THE PROBLEM
Say how many lines in the records contain the string "leucine". Nothing but the number should be given.

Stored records
========================================================================

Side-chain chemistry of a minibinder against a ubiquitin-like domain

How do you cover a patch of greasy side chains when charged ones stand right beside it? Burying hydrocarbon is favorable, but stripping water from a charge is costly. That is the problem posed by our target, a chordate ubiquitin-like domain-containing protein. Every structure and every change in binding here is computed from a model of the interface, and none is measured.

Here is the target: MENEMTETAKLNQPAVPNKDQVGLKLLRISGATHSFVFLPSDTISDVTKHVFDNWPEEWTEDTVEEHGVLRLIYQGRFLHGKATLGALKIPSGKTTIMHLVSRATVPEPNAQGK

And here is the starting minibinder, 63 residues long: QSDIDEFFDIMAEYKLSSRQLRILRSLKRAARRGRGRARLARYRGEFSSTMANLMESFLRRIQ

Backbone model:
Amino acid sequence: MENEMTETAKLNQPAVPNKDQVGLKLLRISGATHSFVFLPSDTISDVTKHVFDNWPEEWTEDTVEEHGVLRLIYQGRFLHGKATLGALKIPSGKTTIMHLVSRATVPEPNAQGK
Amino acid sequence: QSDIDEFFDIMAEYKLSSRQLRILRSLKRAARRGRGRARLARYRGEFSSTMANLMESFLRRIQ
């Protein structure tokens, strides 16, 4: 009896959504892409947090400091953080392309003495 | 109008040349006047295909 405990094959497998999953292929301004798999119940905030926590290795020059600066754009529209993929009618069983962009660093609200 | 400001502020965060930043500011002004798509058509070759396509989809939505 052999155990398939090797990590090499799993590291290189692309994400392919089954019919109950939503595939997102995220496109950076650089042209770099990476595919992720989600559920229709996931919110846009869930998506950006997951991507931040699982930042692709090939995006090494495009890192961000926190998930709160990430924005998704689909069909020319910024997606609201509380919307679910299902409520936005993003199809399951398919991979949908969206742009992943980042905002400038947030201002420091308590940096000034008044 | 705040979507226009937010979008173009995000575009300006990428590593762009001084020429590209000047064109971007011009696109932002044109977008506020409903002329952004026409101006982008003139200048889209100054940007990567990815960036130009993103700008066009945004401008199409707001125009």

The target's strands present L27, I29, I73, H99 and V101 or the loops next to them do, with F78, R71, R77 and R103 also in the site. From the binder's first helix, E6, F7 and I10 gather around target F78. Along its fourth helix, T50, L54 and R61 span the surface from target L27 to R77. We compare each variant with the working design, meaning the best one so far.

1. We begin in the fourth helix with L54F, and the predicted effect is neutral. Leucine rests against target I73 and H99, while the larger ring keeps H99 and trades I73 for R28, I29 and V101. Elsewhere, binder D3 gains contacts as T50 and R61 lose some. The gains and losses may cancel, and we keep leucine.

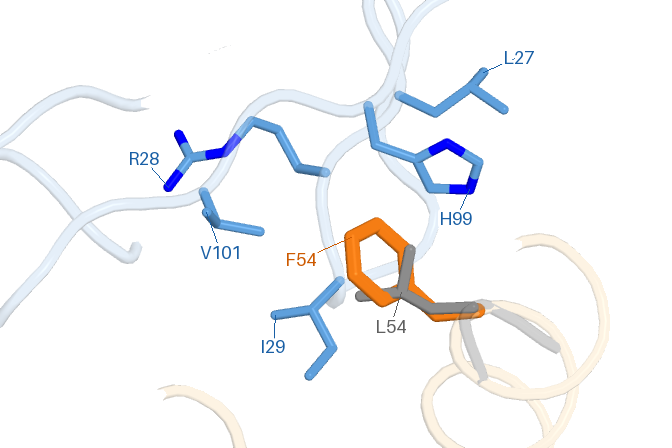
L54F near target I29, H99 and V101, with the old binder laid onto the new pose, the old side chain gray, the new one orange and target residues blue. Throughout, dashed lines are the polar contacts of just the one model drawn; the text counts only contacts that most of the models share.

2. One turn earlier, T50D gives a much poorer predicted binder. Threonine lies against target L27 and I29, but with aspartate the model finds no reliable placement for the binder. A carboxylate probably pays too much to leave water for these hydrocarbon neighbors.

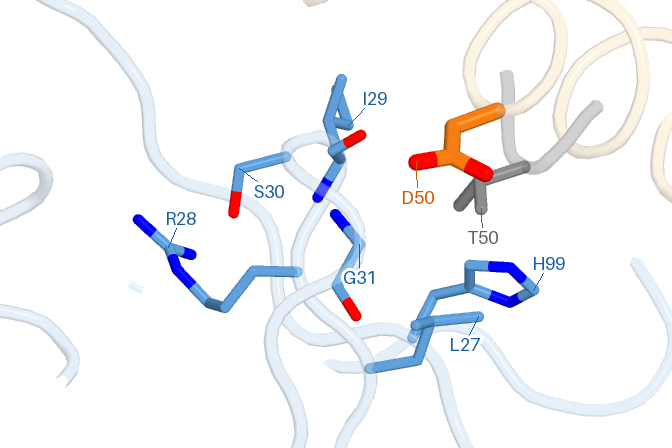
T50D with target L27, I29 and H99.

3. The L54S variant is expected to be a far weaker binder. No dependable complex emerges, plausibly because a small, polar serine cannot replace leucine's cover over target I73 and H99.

========================================================================

FINAL ANSWER
2